By contrast, technical restrictions that allow other parties to
control the user have no legitimate social purpose. In existing
applications where the user is not afforded the same degree of real
power to modify the free software in his system that vendors or
distributors have retained, or have conveyed to third parties, the
software has been delivered in a fashion that violates the spirit of
the GPL, regardless of whether it complies with the letter of the
license. The freedoms the GPL grants have actually been withdrawn by
technical means. It may even be a crime for the user to modify that
free software to escape from those restrictions and regain control
over what is still, at least nominally, his own system.

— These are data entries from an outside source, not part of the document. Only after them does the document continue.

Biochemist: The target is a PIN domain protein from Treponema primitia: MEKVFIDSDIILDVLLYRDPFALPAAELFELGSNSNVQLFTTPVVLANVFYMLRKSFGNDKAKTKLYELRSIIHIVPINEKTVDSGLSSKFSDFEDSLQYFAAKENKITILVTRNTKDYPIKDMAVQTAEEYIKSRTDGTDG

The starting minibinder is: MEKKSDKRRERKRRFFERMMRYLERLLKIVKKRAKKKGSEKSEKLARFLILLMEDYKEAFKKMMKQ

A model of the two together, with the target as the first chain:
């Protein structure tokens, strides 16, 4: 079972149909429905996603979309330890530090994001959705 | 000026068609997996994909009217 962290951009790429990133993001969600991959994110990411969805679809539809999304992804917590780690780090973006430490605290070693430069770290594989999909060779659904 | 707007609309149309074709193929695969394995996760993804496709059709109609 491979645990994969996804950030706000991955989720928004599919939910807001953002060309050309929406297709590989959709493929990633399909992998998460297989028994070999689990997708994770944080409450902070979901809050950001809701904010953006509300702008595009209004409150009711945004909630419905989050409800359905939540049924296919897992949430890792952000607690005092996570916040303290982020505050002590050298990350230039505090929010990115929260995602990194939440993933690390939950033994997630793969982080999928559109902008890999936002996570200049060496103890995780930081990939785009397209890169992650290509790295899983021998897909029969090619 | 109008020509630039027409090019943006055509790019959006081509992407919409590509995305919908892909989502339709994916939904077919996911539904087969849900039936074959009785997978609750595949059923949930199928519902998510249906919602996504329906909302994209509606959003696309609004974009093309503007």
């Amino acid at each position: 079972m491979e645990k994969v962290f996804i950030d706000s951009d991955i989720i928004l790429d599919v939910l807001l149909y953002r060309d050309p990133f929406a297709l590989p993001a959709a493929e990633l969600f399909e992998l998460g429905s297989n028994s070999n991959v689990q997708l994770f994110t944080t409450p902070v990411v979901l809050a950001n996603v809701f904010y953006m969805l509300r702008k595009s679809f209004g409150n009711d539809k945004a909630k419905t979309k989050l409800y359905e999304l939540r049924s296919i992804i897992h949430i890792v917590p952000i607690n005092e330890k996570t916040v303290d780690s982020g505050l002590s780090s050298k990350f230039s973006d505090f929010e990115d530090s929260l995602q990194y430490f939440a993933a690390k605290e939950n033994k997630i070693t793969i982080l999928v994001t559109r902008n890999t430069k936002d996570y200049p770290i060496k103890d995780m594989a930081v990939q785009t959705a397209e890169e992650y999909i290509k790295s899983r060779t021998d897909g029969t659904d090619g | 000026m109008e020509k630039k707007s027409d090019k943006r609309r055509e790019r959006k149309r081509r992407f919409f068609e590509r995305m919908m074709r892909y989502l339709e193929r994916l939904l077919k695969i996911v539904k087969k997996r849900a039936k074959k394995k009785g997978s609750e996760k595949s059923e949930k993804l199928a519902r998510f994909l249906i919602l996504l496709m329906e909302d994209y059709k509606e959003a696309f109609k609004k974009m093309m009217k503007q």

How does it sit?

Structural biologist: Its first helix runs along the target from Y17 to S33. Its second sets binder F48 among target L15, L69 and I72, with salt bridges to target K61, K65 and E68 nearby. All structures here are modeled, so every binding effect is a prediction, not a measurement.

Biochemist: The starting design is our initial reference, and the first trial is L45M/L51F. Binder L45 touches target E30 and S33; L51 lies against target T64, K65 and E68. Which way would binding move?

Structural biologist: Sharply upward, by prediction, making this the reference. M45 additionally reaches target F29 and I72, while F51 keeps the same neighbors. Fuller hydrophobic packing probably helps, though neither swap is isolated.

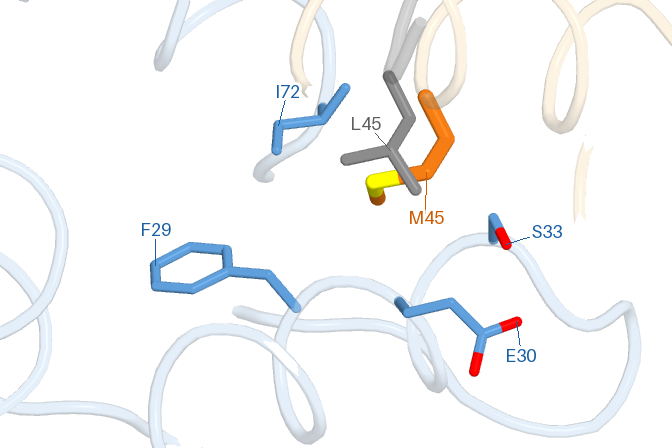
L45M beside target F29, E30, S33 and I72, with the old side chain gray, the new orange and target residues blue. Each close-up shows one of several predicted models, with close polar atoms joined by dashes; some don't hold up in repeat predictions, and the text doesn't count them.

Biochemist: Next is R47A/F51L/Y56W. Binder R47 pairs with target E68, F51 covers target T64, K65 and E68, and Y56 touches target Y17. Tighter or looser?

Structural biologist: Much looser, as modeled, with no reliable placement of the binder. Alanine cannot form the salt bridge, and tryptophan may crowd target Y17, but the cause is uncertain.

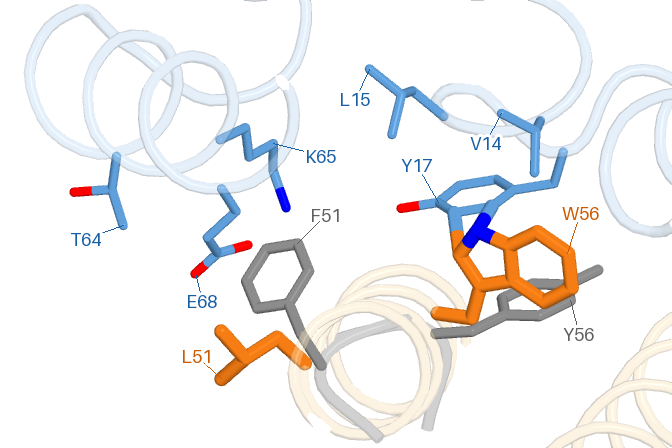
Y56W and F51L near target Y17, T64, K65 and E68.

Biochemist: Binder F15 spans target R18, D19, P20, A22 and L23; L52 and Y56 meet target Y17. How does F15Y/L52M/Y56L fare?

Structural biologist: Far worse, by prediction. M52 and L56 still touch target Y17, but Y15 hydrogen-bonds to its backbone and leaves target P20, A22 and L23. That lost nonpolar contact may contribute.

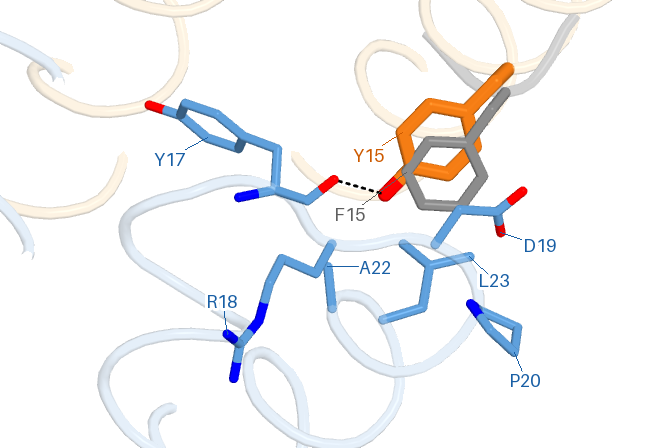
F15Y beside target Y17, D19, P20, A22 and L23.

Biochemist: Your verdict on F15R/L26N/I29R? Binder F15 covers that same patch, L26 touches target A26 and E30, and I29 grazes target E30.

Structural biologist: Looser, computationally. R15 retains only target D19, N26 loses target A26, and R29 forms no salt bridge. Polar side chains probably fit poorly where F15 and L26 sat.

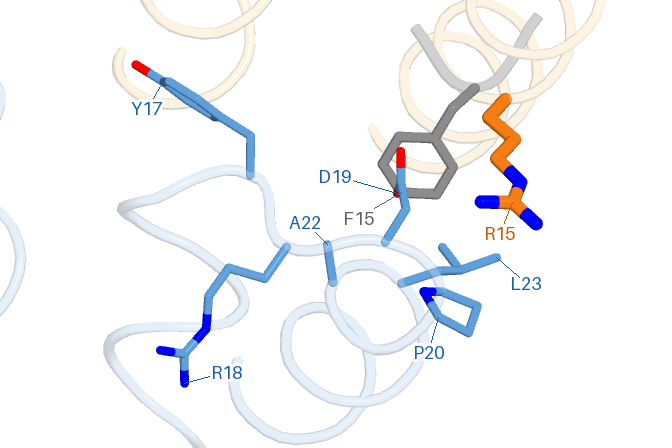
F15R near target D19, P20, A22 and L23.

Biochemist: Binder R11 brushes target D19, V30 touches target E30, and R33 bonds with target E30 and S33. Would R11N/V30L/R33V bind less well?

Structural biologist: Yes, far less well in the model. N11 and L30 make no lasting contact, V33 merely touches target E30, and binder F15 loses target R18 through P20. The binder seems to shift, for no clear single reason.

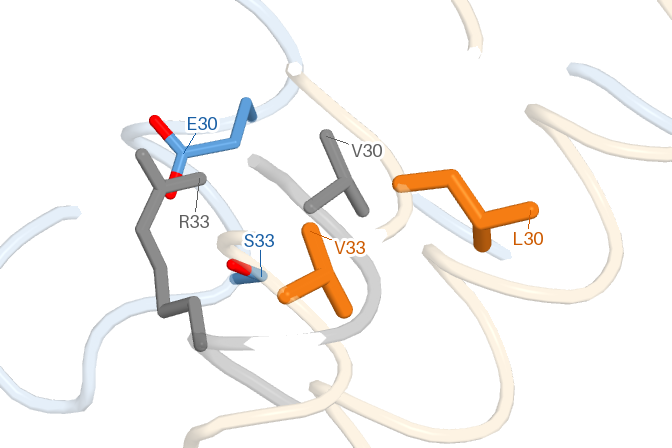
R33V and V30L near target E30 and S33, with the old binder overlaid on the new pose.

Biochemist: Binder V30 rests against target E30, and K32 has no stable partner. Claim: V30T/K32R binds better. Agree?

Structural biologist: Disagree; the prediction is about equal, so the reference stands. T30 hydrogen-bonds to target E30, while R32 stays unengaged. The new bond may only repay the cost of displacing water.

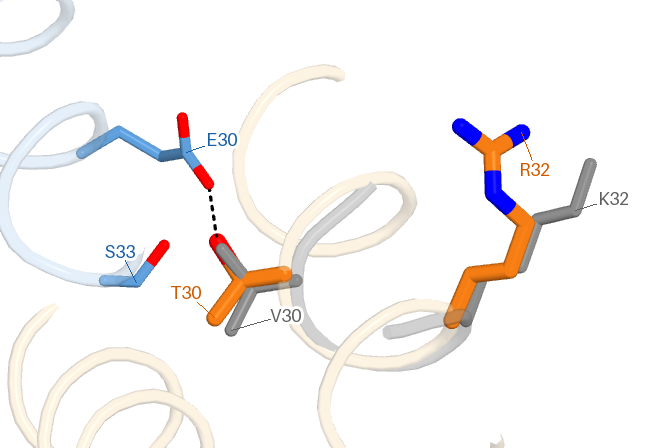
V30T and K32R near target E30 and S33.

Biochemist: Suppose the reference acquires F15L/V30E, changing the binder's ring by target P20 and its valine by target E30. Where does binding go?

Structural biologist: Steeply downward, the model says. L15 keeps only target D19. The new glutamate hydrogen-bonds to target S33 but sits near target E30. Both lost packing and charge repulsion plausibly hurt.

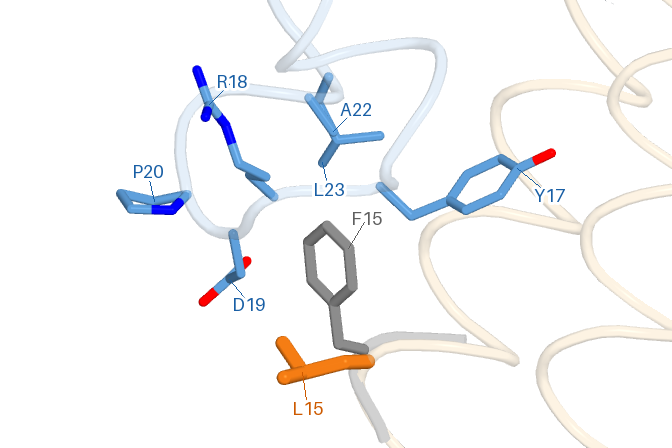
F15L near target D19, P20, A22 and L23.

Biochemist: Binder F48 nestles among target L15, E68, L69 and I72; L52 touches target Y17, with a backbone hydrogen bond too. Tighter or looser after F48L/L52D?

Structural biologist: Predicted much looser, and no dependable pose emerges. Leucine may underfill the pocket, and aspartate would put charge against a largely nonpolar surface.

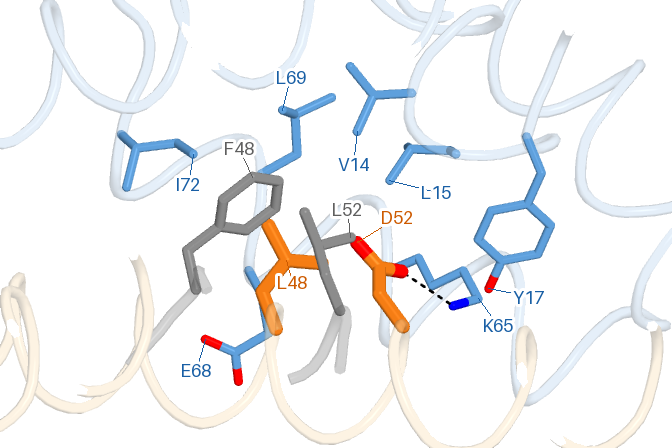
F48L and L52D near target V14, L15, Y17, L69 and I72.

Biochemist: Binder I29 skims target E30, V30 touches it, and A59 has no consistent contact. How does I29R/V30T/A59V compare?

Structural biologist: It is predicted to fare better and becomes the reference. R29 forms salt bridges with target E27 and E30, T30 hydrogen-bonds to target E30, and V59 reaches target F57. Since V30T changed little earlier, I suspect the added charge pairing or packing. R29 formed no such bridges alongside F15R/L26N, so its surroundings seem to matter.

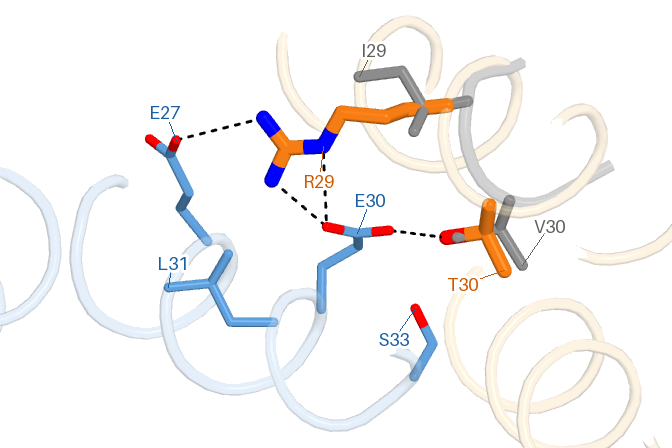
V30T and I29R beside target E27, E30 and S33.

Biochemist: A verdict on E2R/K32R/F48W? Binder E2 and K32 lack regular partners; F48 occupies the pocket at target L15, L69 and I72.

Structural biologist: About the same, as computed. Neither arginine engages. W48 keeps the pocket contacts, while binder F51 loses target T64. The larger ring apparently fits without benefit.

To highlight the essential issue of preserving Freedom 1 as a real,
practical freedom, we have rewritten the relevant sections of the
license. In section 1, we have tried to limit as precisely as
possible the situation in which an encryption or signing key is part
of the Corresponding Source Code of a GPL'd work. Where someone is
provided a GPL'd work, he must receive the whole of the power to use
and modify the work that was available to preceding licensors whose
permissions he automatically receives. If a key would be necessary to
install a fully functional version of the GPL'd work from source code,
the user who receives the binary must receive the key along with the
source. The requirement of full functionality, which we have
illustrated with examples, is no more optional than it would be if
GPL'd software were redistributed with an additional license
condition, rather than a technical limitation, on the uses to which
modified versions could be put.[*]
In section 3, which has been retitled as well as redrafted, we have
specifically stated the rule, previously implicit, that modes of
distribution that establish limitations on use or modification that
are inconsistent with the terms of the license are not permitted by
the license. In addition, we have added disclaimers, based on advice
of counsel from nations that have enacted para-copyright provisions
akin to the Digital Millennium Copyright Act in the US or pursuant to
the European Union Copyright Directive. We believe these disclaimers
by each licensor of any intention to use GPL'd software to stringently
control access to other copyrighted works should practically prevent
any private or public parties from invoking DMCA-like laws against
users who escape technical restriction measures implemented by GPL'd
software.
We believe that these provisions, taken together, are a minimalist
set of terms sufficient to protect the free software community against
the threat of invasive para-copyright.
[*] There is a clear distinction
between this situation and the situation of authenticated modules or
plug-ins distributed as part of a multi-component software system, so that
instances of the software can verify for the user the integrity of the
collection. So long as the decision about whether to run a modified version
is the user's decision, not controlled by a preceding licensor or a third
party, the vendor's authentication key would also not qualify as part of
the Corresponding Source under the language we have adopted for Draft 2.